:: YOUR ASSIGNMENT ::
Word for word, reproduce the records, keeping none of the pictures.

:: DATA PROVIDED ::
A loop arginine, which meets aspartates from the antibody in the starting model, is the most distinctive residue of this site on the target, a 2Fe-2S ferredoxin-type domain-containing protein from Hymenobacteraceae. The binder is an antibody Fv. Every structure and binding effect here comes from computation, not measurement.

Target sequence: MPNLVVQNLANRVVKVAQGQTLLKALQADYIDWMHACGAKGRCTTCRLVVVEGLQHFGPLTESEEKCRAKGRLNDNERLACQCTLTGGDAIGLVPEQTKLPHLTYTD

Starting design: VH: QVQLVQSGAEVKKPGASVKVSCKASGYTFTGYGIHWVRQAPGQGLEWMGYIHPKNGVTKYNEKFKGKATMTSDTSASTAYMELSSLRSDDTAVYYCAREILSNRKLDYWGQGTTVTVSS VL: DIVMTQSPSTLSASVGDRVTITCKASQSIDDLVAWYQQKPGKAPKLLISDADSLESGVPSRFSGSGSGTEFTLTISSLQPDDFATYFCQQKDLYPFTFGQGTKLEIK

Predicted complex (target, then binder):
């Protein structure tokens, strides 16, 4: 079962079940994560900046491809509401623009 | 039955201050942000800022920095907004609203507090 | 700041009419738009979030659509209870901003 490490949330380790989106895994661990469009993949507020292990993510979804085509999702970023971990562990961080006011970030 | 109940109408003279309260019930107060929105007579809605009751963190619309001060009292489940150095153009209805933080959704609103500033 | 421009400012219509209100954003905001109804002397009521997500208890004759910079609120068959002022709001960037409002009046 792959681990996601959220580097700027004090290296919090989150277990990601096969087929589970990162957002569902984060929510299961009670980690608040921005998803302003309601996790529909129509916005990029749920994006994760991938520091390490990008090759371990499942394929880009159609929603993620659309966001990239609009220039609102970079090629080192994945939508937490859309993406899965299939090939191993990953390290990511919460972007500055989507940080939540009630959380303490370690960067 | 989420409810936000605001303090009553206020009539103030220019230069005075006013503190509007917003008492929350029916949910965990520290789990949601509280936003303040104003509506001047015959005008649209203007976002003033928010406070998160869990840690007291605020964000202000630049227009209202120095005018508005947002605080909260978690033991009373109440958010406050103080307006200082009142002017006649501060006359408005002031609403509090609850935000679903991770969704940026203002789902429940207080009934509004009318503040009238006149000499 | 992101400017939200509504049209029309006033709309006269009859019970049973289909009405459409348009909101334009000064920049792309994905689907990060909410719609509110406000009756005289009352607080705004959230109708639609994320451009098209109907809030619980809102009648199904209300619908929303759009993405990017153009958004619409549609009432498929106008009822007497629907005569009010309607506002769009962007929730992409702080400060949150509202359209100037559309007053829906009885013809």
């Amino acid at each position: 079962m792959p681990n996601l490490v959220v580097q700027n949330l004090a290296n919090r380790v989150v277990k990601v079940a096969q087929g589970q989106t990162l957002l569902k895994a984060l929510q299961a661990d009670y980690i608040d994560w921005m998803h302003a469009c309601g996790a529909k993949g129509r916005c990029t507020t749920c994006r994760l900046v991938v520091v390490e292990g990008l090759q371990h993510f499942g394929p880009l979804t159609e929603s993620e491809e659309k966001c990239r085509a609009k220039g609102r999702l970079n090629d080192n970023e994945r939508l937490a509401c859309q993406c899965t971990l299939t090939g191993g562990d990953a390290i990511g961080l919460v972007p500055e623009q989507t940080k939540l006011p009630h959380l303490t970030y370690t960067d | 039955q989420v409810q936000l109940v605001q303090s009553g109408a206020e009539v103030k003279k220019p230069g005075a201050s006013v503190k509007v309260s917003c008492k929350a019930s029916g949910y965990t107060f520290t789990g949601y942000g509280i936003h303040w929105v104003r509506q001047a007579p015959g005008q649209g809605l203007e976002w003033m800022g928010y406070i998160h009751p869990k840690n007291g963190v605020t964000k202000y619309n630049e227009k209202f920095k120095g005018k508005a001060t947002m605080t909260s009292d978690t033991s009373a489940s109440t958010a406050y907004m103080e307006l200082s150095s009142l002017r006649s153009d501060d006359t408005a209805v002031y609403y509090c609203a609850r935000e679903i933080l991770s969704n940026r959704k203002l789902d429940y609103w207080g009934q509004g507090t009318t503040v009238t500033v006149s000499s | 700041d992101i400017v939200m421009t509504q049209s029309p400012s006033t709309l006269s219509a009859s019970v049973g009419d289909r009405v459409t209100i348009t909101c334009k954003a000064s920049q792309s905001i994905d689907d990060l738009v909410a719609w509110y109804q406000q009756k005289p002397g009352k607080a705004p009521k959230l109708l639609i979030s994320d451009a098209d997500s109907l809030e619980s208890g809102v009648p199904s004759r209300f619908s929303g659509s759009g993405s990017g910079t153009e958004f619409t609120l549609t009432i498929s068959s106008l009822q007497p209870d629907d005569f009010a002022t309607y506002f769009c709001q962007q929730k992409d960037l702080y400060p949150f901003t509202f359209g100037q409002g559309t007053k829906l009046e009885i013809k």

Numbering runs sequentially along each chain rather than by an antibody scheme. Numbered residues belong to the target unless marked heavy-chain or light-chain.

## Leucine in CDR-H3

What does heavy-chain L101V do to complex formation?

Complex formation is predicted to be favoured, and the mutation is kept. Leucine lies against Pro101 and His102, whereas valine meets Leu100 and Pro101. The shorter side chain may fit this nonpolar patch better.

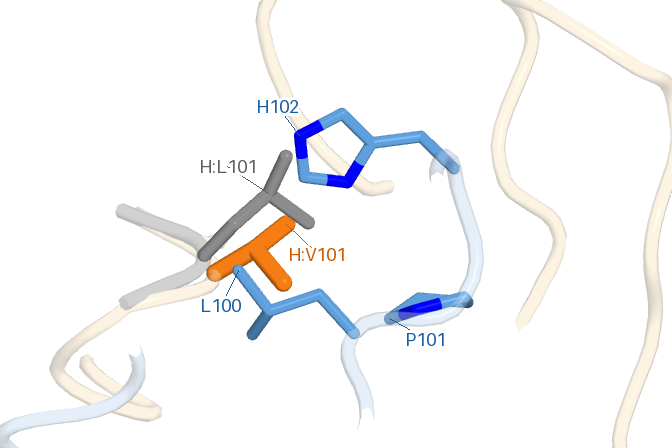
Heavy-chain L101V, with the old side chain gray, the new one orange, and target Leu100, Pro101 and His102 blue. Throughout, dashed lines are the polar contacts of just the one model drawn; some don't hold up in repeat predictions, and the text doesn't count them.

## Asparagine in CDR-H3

:: WRITTEN REPLY ::
A loop arginine, which meets aspartates from the antibody in the starting model, is the most distinctive residue of this site on the target, a 2Fe-2S ferredoxin-type domain-containing protein from Hymenobacteraceae. The binder is an antibody Fv. Every structure and binding effect here comes from computation, not measurement.

Target sequence: MPNLVVQNLANRVVKVAQGQTLLKALQADYIDWMHACGAKGRCTTCRLVVVEGLQHFGPLTESEEKCRAKGRLNDNERLACQCTLTGGDAIGLVPEQTKLPHLTYTD

Starting design: VH: QVQLVQSGAEVKKPGASVKVSCKASGYTFTGYGIHWVRQAPGQGLEWMGYIHPKNGVTKYNEKFKGKATMTSDTSASTAYMELSSLRSDDTAVYYCAREILSNRKLDYWGQGTTVTVSS VL: DIVMTQSPSTLSASVGDRVTITCKASQSIDDLVAWYQQKPGKAPKLLISDADSLESGVPSRFSGSGSGTEFTLTISSLQPDDFATYFCQQKDLYPFTFGQGTKLEIK

Predicted complex (target, then binder):
């Protein structure tokens, strides 16, 4: 079962079940994560900046491809509401623009 | 039955201050942000800022920095907004609203507090 | 700041009419738009979030659509209870901003 490490949330380790989106895994661990469009993949507020292990993510979804085509999702970023971990562990961080006011970030 | 109940109408003279309260019930107060929105007579809605009751963190619309001060009292489940150095153009209805933080959704609103500033 | 421009400012219509209100954003905001109804002397009521997500208890004759910079609120068959002022709001960037409002009046 792959681990996601959220580097700027004090290296919090989150277990990601096969087929589970990162957002569902984060929510299961009670980690608040921005998803302003309601996790529909129509916005990029749920994006994760991938520091390490990008090759371990499942394929880009159609929603993620659309966001990239609009220039609102970079090629080192994945939508937490859309993406899965299939090939191993990953390290990511919460972007500055989507940080939540009630959380303490370690960067 | 989420409810936000605001303090009553206020009539103030220019230069005075006013503190509007917003008492929350029916949910965990520290789990949601509280936003303040104003509506001047015959005008649209203007976002003033928010406070998160869990840690007291605020964000202000630049227009209202120095005018508005947002605080909260978690033991009373109440958010406050103080307006200082009142002017006649501060006359408005002031609403509090609850935000679903991770969704940026203002789902429940207080009934509004009318503040009238006149000499 | 992101400017939200509504049209029309006033709309006269009859019970049973289909009405459409348009909101334009000064920049792309994905689907990060909410719609509110406000009756005289009352607080705004959230109708639609994320451009098209109907809030619980809102009648199904209300619908929303759009993405990017153009958004619409549609009432498929106008009822007497629907005569009010309607506002769009962007929730992409702080400060949150509202359209100037559309007053829906009885013809």
């Amino acid at each position: 079962m792959p681990n996601l490490v959220v580097q700027n949330l004090a290296n919090r380790v989150v277990k990601v079940a096969q087929g589970q989106t990162l957002l569902k895994a984060l929510q299961a661990d009670y980690i608040d994560w921005m998803h302003a469009c309601g996790a529909k993949g129509r916005c990029t507020t749920c994006r994760l900046v991938v520091v390490e292990g990008l090759q371990h993510f499942g394929p880009l979804t159609e929603s993620e491809e659309k966001c990239r085509a609009k220039g609102r999702l970079n090629d080192n970023e994945r939508l937490a509401c859309q993406c899965t971990l299939t090939g191993g562990d990953a390290i990511g961080l919460v972007p500055e623009q989507t940080k939540l006011p009630h959380l303490t970030y370690t960067d | 039955q989420v409810q936000l109940v605001q303090s009553g109408a206020e009539v103030k003279k220019p230069g005075a201050s006013v503190k509007v309260s917003c008492k929350a019930s029916g949910y965990t107060f520290t789990g949601y942000g509280i936003h303040w929105v104003r509506q001047a007579p015959g005008q649209g809605l203007e976002w003033m800022g928010y406070i998160h009751p869990k840690n007291g963190v605020t964000k202000y619309n630049e227009k209202f920095k120095g005018k508005a001060t947002m605080t909260s009292d978690t033991s009373a489940s109440t958010a406050y907004m103080e307006l200082s150095s009142l002017r006649s153009d501060d006359t408005a209805v002031y609403y509090c609203a609850r935000e679903i933080l991770s969704n940026r959704k203002l789902d429940y609103w207080g009934q509004g507090t009318t503040v009238t500033v006149s000499s | 700041d992101i400017v939200m421009t509504q049209s029309p400012s006033t709309l006269s219509a009859s019970v049973g009419d289909r009405v459409t209100i348009t909101c334009k954003a000064s920049q792309s905001i994905d689907d990060l738009v909410a719609w509110y109804q406000q009756k005289p002397g009352k607080a705004p009521k959230l109708l639609i979030s994320d451009a098209d997500s109907l809030e619980s208890g809102v009648p199904s004759r209300f619908s929303g659509s759009g993405s990017g910079t153009e958004f619409t609120l549609t009432i498929s068959s106008l009822q007497p209870d629907d005569f009010a002022t309607y506002f769009c709001q962007q929730k992409d960037l702080y400060p949150f901003t509202f359209g100037q409002g559309t007053k829906l009046e009885i013809k």

Numbering runs sequentially along each chain rather than by an antibody scheme. Numbered residues belong to the target unless marked heavy-chain or light-chain.

## Leucine in CDR-H3

What does heavy-chain L101V do to complex formation?

Complex formation is predicted to be favoured, and the mutation is kept. Leucine lies against Pro101 and His102, whereas valine meets Leu100 and Pro101. The shorter side chain may fit this nonpolar patch better.

Heavy-chain L101V, with the old side chain gray, the new one orange, and target Leu100, Pro101 and His102 blue. Throughout, dashed lines are the polar contacts of just the one model drawn; some don't hold up in repeat predictions, and the text doesn't count them.

## Asparagine in CDR-H3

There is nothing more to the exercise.